* _To do_:
Within these entries, which lines include the string "edits"? Copy each one.

*** Data for this task Section Begins ***

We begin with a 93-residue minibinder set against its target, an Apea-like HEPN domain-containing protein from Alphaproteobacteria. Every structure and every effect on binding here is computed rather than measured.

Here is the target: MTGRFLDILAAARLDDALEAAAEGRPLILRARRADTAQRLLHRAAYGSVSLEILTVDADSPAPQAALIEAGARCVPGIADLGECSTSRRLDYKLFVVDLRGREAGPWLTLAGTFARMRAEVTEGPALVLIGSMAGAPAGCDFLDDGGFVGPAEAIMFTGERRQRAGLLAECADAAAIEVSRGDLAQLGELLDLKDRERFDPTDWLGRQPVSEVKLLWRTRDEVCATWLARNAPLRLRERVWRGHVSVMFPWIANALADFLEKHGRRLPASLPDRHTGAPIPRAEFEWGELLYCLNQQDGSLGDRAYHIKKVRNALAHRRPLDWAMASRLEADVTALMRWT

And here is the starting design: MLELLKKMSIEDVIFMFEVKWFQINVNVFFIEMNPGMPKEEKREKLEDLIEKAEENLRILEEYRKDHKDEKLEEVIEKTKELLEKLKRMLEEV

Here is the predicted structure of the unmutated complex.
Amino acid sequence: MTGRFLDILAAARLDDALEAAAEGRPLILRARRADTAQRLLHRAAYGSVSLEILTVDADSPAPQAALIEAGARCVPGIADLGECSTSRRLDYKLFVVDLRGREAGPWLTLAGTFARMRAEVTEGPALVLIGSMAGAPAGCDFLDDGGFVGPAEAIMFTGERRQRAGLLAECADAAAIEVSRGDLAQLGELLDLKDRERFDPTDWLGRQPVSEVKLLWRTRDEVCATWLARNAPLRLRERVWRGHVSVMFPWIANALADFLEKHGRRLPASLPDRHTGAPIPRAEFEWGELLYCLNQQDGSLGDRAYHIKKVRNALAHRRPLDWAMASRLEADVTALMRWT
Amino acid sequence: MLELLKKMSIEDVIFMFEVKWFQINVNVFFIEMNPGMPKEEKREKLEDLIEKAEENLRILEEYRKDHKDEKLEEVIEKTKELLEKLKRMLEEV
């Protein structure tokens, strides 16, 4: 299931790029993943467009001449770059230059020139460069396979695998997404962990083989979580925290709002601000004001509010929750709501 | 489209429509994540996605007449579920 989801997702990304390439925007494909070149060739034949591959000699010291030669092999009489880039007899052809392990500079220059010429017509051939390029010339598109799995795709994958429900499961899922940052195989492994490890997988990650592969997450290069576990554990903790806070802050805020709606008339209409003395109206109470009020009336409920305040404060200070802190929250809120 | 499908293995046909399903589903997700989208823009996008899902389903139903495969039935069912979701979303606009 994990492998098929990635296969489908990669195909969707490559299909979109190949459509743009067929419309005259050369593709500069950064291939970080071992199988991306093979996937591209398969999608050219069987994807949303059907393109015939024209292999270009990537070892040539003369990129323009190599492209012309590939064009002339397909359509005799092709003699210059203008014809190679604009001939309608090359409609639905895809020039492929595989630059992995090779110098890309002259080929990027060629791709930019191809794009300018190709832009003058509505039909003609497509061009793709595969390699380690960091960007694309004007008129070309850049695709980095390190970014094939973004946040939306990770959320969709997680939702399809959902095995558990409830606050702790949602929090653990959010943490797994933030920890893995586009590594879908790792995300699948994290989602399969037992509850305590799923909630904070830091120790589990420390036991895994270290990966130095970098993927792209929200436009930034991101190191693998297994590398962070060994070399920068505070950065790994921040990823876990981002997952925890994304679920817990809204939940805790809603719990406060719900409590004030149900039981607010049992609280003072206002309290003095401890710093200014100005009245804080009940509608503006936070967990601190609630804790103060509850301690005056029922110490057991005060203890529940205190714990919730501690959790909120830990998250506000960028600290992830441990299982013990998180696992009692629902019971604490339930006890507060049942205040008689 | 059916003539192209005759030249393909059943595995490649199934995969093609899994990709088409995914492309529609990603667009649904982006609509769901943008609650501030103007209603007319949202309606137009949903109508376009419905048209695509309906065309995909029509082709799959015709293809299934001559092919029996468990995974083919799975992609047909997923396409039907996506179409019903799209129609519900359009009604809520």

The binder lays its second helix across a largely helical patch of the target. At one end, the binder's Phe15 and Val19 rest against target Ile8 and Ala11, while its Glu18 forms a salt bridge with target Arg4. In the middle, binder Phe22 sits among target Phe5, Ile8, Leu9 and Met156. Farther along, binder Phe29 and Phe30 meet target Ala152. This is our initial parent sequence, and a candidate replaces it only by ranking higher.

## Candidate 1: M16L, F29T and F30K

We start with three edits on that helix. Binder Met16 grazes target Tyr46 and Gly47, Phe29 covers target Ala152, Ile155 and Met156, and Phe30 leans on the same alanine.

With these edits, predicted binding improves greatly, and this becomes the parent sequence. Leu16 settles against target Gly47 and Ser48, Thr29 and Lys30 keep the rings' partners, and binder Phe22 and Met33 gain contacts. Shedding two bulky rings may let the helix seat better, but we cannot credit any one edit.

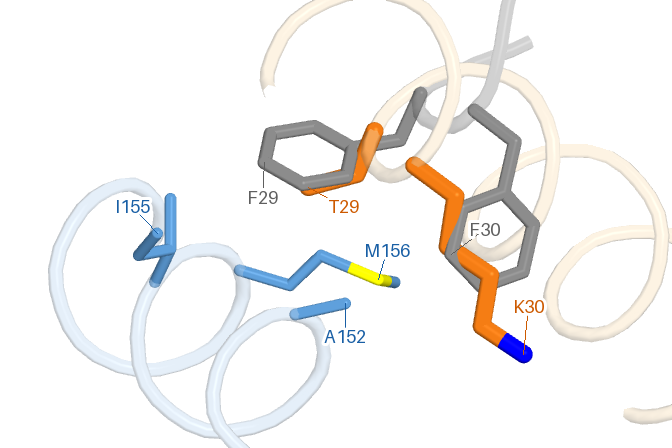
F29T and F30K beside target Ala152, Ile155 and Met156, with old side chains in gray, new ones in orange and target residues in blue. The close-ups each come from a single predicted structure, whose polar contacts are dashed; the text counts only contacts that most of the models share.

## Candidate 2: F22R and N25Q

*** Data for this task Section Ends ***

* _Answer to this problem_:
We start with three edits on that helix. Binder Met16 grazes target Tyr46 and Gly47, Phe29 covers target Ala152, Ile155 and Met156, and Phe30 leans on the same alanine.
With these edits, predicted binding improves greatly, and this becomes the parent sequence. Leu16 settles against target Gly47 and Ser48, Thr29 and Lys30 keep the rings' partners, and binder Phe22 and Met33 gain contacts. Shedding two bulky rings may let the helix seat better, but we cannot credit any one edit.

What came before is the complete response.